The internet seller’s request for proposals (RFP) announcement set off arguably the largest economic development and business attraction scramble involving national and Philadelphia commercial real estate listings in modern corporate history last summer, with Amazon revealing that it received proposals from 238 cities and regions across 54 states, provinces, and local or regional jurisdictions throughout North America. Rumors are swirling that Amazon will soon announce the short list of contenders or even the winning city.

“The number of banks and tech companies among the largest rent payers was revealing,” said CoStar Senior Research Director Corey Durant. “Who would have thought the Dept. of Justice would have the fourth-highest rent value among the 1,000 largest tenants? Amazon, Apple, Google and Microsoft were all near the top as one might expect. However, DaVita Healthcare, with its network of dialysis treatment centers stood out as a definite riser at #21.”

Other significant findings in the study included the high rent value in the U.S. commercial real estate market – including Philly office space, Philly retail space and Philly industrial space – contributed by federal government agencies and other state, local and regional jurisdictions. Of the top 25 occupiers in total rent value, the U.S. Dept. of Justice ranked just behind Wells Fargo at #4, representing total rent value of $822 million in more than 850 facilities totaling 24.5 million square feet.

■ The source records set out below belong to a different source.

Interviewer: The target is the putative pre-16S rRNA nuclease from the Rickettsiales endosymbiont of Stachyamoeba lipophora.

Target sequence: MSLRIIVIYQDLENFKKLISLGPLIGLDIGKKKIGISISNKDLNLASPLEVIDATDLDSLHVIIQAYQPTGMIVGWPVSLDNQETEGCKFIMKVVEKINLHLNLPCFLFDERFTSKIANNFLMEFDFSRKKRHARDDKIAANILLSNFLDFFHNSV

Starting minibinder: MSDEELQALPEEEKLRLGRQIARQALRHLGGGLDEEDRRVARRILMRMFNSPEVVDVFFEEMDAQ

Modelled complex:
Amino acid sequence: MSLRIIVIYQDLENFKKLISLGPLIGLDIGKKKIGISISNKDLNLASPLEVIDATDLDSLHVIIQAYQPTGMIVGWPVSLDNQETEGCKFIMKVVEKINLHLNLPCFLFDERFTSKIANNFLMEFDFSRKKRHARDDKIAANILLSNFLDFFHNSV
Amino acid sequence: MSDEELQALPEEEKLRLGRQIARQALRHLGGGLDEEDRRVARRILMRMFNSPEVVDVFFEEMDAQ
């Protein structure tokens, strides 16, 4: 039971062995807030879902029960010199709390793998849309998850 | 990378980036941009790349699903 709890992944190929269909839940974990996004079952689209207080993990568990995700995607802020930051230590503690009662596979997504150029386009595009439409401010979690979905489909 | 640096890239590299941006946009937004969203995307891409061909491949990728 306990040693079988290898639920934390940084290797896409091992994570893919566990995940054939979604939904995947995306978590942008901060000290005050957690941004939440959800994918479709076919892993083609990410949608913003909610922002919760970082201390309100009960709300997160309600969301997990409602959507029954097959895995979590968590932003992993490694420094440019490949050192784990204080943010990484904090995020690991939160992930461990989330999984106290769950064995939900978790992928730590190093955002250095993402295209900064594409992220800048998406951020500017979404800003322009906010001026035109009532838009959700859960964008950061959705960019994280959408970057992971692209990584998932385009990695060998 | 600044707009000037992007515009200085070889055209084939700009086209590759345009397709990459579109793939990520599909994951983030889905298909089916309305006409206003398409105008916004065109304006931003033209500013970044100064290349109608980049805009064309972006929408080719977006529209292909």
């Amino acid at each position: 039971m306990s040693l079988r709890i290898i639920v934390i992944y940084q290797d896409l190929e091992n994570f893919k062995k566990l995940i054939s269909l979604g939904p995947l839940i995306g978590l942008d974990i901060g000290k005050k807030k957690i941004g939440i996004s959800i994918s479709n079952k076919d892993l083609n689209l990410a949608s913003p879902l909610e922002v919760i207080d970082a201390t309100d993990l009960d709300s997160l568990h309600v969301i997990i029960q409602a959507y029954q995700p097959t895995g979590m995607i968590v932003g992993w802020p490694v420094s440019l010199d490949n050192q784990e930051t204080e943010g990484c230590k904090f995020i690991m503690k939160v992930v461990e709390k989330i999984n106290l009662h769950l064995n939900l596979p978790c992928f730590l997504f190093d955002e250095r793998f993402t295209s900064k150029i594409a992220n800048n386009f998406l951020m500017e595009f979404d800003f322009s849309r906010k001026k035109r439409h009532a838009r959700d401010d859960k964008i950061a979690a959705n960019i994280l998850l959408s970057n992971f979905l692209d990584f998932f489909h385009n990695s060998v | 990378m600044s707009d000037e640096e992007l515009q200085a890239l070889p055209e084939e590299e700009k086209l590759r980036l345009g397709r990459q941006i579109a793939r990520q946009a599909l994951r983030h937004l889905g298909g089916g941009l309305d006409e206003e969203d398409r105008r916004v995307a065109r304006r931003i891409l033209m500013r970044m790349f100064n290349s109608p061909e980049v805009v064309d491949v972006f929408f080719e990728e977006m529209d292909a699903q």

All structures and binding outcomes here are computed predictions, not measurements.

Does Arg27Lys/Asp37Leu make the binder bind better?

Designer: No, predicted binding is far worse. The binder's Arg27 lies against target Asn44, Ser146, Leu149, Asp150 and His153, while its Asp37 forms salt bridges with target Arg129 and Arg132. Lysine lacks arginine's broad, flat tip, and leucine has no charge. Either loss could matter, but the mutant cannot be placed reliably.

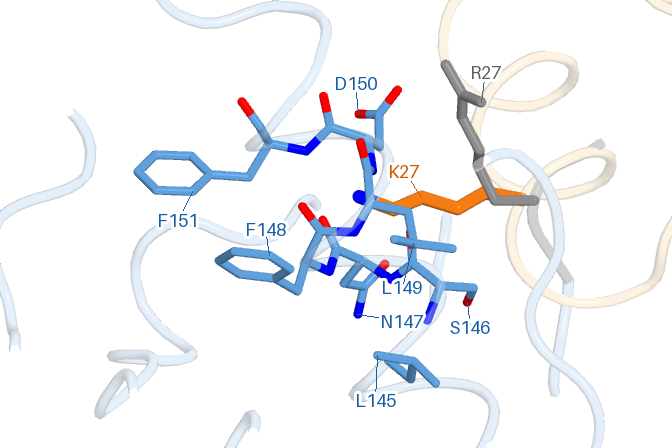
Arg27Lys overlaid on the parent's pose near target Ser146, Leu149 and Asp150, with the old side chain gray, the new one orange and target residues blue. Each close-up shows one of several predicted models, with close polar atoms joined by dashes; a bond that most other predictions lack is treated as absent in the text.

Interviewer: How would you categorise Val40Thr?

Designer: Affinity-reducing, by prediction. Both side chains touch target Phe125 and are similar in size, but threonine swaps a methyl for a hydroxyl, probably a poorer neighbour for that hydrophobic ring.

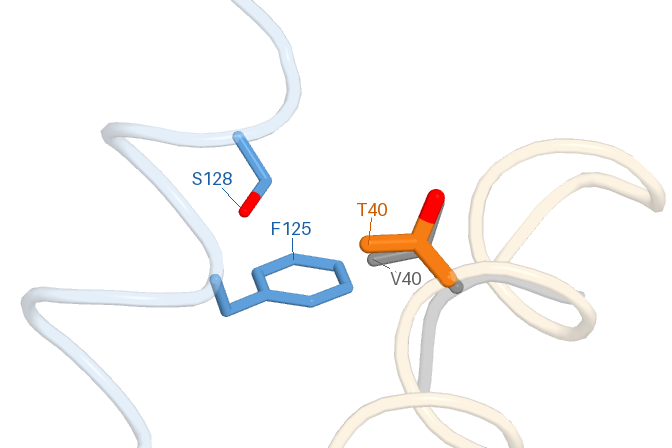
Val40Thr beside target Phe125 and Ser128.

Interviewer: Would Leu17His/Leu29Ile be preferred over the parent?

After Amazon, the #2 and #3 spots involving U.S. and Philadelphia commercial real estate listings are held by two of the nation’s largest banks, Bank of America and Wells Fargo. Other financial institutions in the top 25 include JPMorgan Chase, Morgan Stanley, Citigroup and the U.S. Treasury Dept., which occupies nearly 300 properties for a total of nearly 13.5 million square feet with a rent value of about $347 million, ranking #22 among the top 1,000 occupiers.

For more information about Philly office space, Philly retail space and Philly industrial space or other Philadelphia commercial properties, please call 215-799-6900 to speak with Jason Wolf (jason.wolf@wolfcre.com) at Wolf Commercial Real Estate, a leading Philadelphia commercial real estate broker that specializes in Philly office space, Philly retail space and Philly industrial space.

Wolf Commercial Real Estate, a full-service CORFAC International brokerage and advisory firm, is a premier Philadelphia commercial real estate brokerage firm that provides a full range of Philadelphia commercial real estate listings and services, property management services, and marketing commercial offices, medical properties, industrial properties, land properties, retail buildings and other Philadelphia commercial properties for buyers, tenants, investors and sellers.

Wolf Commercial Real Estate, a Philadelphia commercial real estate broker with expertise in Philadelphia commercial real estate listings, provides unparalleled expertise in matching companies and individuals seeking new Philly office space, Philly retail space or Philly industrial space with the Philadelphia commercial properties that best meets their needs.

As experts in Philadelphia commercial real estate listings and services, the team at our Philadelphia commercial real estate brokerage firm provides ongoing detailed information about Philadelphia commercial properties to our clients and prospects to help them achieve their real estate goals.  If you are looking for Philly office space, Philly retail space or Philly industrial space for sale or lease, Wolf Commercial Real Estate is the Philadelphia commercial real estate broker you need — a strategic partner who is fully invested in your long-term growth and success.